People whose benefit applications are rejected can appeal to administrative law judges, and statistics show some judges are far more likely to approve benefits than others. One reason is that the program, which once focused largely on people who suffered from strokes, cancer and heart attacks, increasingly supports those with depression, back pain, chronic fatigue syndrome and other comparatively subjective conditions.
“They’re very, very hard to evaluate,” said Nicole Maestas, director of the RAND Center for Disability Research. “Reasonable people differ about what constitutes a disability.”
Statistics show that once people enter the program they are unlikely to leave, with fewer than 1 percent rejoining the workforce. Many worked “menial” jobs that didn’t offer health insurance and the program gives them an opportunity to join Medicare long before they might otherwise qualify, Nibali said.
“Many want to be on the disability rolls not necessarily for the cash income but for the medical coverage,” he said. “That’s a real plus for them.”
The agency faces a backlog of 1.4 million reviews it’s supposed to periodically conduct to ensure beneficiaries are entitled to stay on the rolls. The agency has said it doesn’t have the money to do the reviews.
Lawmakers haven’t made major cuts in the program since President Ronald Reagan’s administration, and Congress reversed those changes after a public outcry.
Amid concerns about increasing disability rolls and wasteful spending, the agency in 1981 began stricter screening of beneficiaries. It halted aid to hundreds of thousands.
Lawmakers were besieged with constituents’ complaints of unfairly being cut off. Some people lost their homes or killed themselves after being dropped.
“Government Gets Tough on the Disabled,” the Miami Herald said on its front page on Jan. 16, 1983. “Vietnam-Era Hero Falls Victim to Cuts in Social Security,” the Washington Post reported in a May 27, 1983, article about a Medal of Honor winner who was dropped from the disability rolls. The veteran’s benefits were later reinstated by a judge who considered the case on appeal.
Congress reversed the cuts in 1984 and expanded benefits beyond what had been previously offered.
“We’re not trying to fix every problem in America with this one document,” said House Budget Committee Chairman Paul Ryan, a Wisconsin Republican. “We’re trying to prevent a debt crisis and this is not a driver of our debt.”
“The administration believes that disability insurance is a vital lifeline for millions of Americans,” Kenneth Baer, a spokesman for the White House budget office, said in an e-mail. “The president remains willing to work with Congress on a bipartisan basis to strengthen Social Security and protect the millions of beneficiaries.”
He added that lawmakers didn’t fully fund the administration’s request for more money to screen beneficiaries.
Senate Finance Committee Chairman Max Baucus, whose committee sets Social Security policy, said the program’s finances are less dire than they may appear.

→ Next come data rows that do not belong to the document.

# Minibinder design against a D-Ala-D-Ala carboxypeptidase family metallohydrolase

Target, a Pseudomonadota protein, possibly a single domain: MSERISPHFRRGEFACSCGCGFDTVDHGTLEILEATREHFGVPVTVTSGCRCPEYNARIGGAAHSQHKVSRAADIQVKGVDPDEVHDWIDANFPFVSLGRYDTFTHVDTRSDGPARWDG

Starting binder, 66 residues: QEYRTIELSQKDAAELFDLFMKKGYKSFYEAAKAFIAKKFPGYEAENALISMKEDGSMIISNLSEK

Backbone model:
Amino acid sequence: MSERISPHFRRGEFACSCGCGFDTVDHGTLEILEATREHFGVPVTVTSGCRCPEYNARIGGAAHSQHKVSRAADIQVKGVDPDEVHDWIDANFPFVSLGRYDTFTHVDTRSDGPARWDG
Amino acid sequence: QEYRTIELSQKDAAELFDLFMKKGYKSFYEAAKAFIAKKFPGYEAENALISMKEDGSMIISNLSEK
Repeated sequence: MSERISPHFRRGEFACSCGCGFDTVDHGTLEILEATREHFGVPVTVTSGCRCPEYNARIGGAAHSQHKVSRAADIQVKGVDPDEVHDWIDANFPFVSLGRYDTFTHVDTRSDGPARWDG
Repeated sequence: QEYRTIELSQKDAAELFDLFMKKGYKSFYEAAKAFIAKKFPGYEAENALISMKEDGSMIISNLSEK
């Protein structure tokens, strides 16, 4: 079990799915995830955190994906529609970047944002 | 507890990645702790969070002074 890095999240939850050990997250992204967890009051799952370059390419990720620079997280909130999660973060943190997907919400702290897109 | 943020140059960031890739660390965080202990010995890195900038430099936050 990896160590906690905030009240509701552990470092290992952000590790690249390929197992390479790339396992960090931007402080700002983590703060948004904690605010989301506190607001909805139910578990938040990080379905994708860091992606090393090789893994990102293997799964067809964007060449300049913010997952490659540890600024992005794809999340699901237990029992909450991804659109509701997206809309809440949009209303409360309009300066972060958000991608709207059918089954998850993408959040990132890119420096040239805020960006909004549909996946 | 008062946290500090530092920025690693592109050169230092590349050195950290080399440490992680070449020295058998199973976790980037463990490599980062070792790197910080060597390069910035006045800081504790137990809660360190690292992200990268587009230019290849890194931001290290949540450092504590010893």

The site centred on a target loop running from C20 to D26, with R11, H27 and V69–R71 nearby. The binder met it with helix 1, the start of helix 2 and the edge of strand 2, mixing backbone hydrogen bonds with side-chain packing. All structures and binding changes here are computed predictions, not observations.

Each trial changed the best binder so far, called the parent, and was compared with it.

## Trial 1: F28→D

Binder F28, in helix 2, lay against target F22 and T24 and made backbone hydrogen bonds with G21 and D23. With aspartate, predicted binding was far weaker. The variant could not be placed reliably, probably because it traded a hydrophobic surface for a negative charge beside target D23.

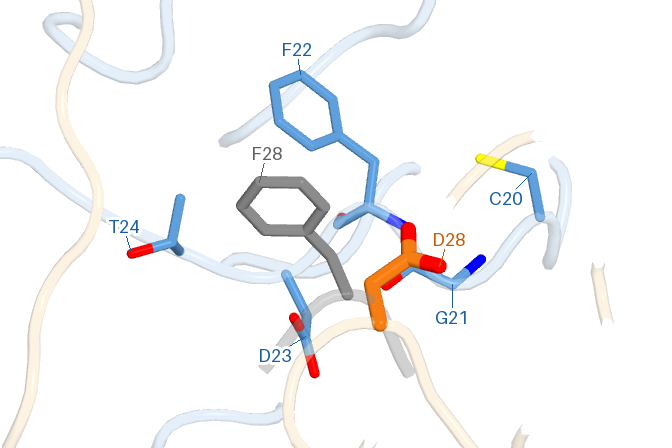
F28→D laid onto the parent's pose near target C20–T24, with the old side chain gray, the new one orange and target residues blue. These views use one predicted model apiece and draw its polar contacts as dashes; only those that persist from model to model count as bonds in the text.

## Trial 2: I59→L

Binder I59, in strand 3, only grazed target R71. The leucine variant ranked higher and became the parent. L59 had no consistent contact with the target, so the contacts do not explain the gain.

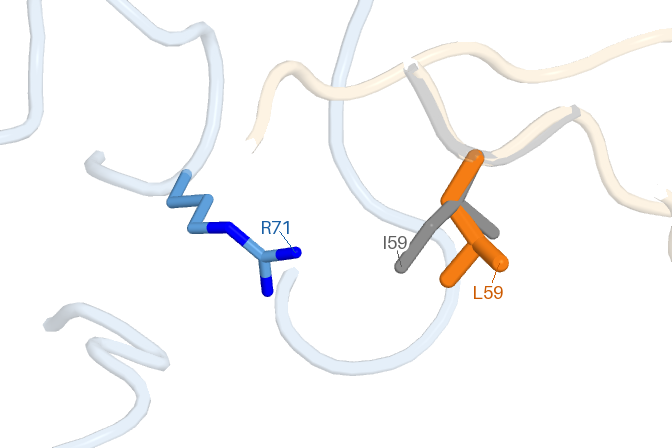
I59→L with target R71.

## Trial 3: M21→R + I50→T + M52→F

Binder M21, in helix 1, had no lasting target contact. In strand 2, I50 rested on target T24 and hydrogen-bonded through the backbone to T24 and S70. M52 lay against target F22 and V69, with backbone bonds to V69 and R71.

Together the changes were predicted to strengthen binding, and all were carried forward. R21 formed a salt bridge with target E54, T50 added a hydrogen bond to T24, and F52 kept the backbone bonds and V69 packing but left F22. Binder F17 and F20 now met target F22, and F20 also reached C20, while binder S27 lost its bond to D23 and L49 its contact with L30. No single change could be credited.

Congress can funnel revenue from elsewhere in the government to cover the program’s shortfall, he said.
That’s what happened the last time the disability program faced insolvency. Congress voted in 1994 to increase the share of the Social Security payroll tax that supports disabled workers, which shored up disability payments at the expense of the retirees’ program.
Baucus said lawmakers won’t consider broader changes any time soon. First, they must sort out what to do about George W. Bush-era income tax cuts scheduled to expire at the end of this year, automatic spending reductions that begin taking effect in January and overhauling the tax code, he said.
“One thing at a time,” said Baucus, a Montana Democrat. “There are other things that are more imminent.”